Record extracts.
----------

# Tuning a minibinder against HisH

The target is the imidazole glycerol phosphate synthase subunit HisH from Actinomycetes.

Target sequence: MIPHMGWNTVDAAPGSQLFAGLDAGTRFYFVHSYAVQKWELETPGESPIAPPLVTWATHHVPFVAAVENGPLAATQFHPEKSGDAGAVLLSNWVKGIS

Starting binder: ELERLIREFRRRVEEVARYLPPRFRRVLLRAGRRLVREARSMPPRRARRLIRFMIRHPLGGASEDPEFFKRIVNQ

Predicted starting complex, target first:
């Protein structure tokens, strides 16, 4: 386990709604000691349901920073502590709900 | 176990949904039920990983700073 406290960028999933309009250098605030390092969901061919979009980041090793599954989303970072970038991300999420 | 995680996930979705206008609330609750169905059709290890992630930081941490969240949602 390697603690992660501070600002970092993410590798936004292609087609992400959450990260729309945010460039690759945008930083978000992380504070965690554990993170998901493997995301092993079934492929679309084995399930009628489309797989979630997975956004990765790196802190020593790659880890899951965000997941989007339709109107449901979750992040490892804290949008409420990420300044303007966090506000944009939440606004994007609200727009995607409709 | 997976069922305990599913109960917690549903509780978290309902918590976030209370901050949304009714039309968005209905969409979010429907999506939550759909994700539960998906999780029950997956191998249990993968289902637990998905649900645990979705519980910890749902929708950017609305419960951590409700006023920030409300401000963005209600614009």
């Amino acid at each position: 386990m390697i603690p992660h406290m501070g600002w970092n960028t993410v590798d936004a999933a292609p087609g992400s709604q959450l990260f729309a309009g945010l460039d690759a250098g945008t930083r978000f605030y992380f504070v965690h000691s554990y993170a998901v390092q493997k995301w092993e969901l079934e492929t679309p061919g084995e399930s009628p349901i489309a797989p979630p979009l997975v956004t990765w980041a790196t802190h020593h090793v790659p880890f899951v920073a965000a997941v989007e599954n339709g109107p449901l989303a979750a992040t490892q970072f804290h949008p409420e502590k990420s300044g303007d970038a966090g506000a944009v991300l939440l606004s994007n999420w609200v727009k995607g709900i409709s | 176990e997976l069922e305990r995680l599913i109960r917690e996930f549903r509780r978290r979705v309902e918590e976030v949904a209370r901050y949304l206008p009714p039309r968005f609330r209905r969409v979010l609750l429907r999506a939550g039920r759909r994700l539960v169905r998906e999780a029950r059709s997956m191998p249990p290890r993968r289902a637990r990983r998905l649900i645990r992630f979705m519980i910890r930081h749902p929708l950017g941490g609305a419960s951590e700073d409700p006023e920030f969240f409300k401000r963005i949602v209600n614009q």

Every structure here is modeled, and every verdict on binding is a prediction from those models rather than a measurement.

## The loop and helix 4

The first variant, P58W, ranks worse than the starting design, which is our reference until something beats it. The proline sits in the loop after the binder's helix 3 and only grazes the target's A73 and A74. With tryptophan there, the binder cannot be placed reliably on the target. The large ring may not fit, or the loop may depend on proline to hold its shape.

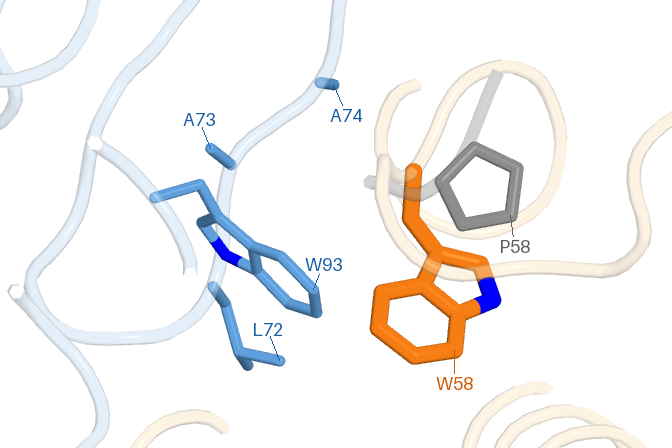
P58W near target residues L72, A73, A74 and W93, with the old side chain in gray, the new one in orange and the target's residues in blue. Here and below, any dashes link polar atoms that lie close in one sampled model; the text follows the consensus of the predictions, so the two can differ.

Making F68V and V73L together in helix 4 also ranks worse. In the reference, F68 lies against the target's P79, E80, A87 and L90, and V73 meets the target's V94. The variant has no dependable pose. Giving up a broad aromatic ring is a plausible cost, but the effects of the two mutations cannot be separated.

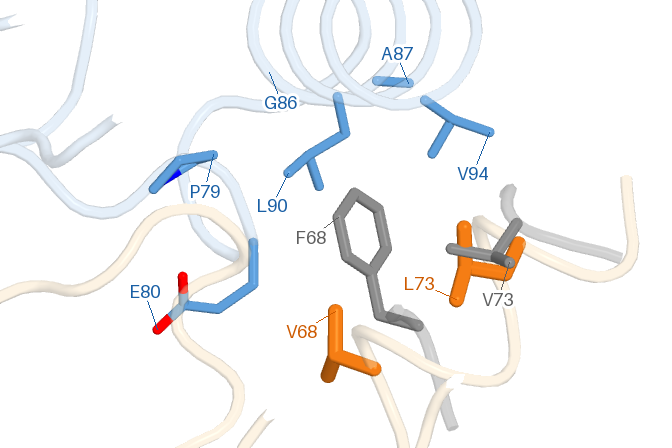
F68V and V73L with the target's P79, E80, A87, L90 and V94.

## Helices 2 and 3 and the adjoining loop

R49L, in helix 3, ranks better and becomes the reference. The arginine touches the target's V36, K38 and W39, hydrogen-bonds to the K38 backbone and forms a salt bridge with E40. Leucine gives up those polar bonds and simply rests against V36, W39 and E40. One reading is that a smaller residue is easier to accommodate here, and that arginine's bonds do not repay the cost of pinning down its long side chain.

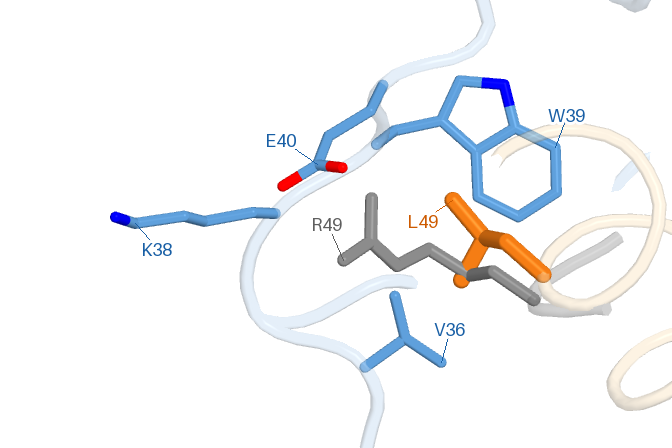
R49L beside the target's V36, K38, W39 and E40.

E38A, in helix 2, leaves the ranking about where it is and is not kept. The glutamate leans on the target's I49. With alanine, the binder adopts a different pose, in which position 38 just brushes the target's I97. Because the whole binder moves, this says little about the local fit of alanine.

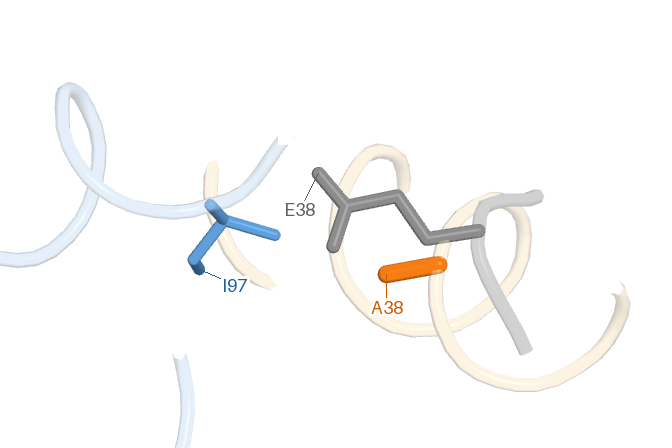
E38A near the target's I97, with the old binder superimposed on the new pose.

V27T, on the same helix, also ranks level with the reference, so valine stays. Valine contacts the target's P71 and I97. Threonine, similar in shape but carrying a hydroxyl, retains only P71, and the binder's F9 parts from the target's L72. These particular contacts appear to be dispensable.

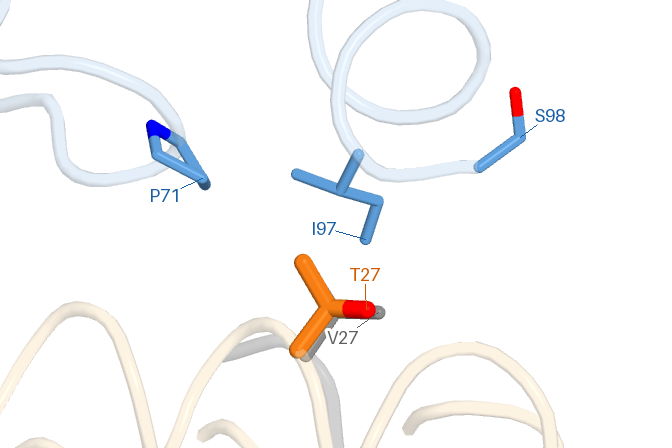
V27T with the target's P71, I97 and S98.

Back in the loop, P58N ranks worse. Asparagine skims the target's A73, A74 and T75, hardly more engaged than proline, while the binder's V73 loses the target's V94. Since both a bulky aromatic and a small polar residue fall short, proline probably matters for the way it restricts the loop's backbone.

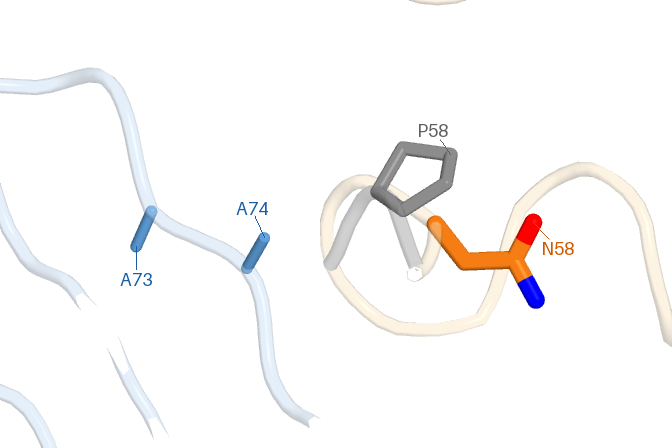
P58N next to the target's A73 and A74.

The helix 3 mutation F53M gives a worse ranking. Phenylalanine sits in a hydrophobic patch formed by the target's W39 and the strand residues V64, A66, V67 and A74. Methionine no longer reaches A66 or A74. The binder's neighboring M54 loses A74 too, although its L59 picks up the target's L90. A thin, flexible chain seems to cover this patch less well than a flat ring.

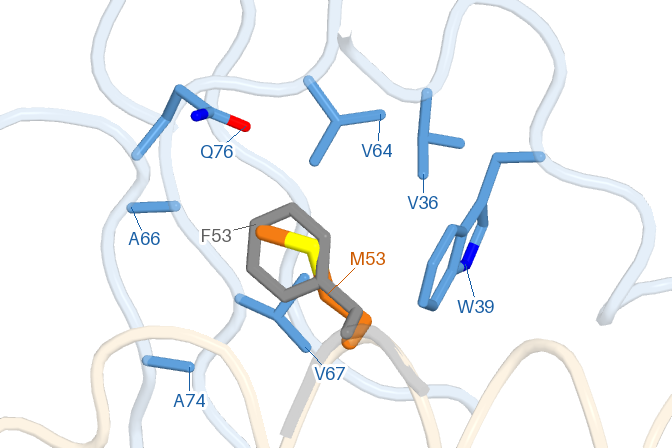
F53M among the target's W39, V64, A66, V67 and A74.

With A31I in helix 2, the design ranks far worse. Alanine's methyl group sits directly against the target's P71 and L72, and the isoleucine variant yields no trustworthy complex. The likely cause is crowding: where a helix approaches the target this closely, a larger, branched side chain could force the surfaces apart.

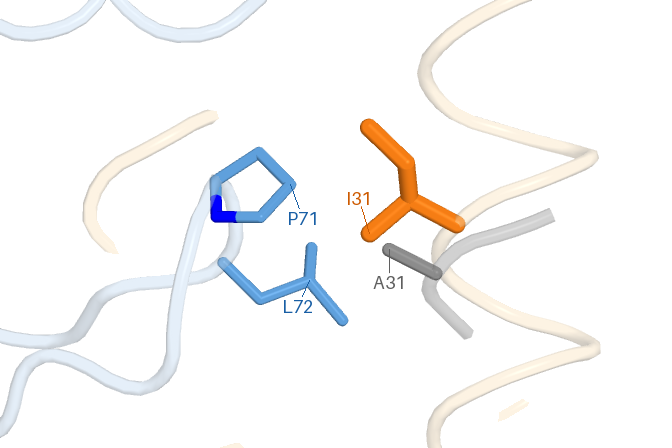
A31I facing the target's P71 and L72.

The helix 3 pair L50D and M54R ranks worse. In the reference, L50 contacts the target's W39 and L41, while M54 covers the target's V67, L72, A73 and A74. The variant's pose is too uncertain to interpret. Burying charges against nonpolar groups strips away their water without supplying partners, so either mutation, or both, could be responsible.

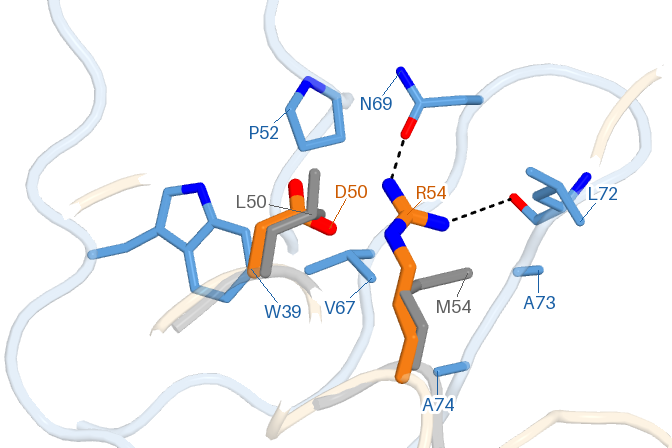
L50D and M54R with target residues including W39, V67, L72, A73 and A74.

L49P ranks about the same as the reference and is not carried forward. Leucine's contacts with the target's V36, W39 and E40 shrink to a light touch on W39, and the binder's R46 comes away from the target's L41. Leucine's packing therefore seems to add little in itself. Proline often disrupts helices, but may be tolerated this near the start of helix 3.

----------

Work to be completed. Search the records above for the string "HisH". Report each line that has it.

Exercise answer.
# Tuning a minibinder against HisH
The target is the imidazole glycerol phosphate synthase subunit HisH from Actinomycetes.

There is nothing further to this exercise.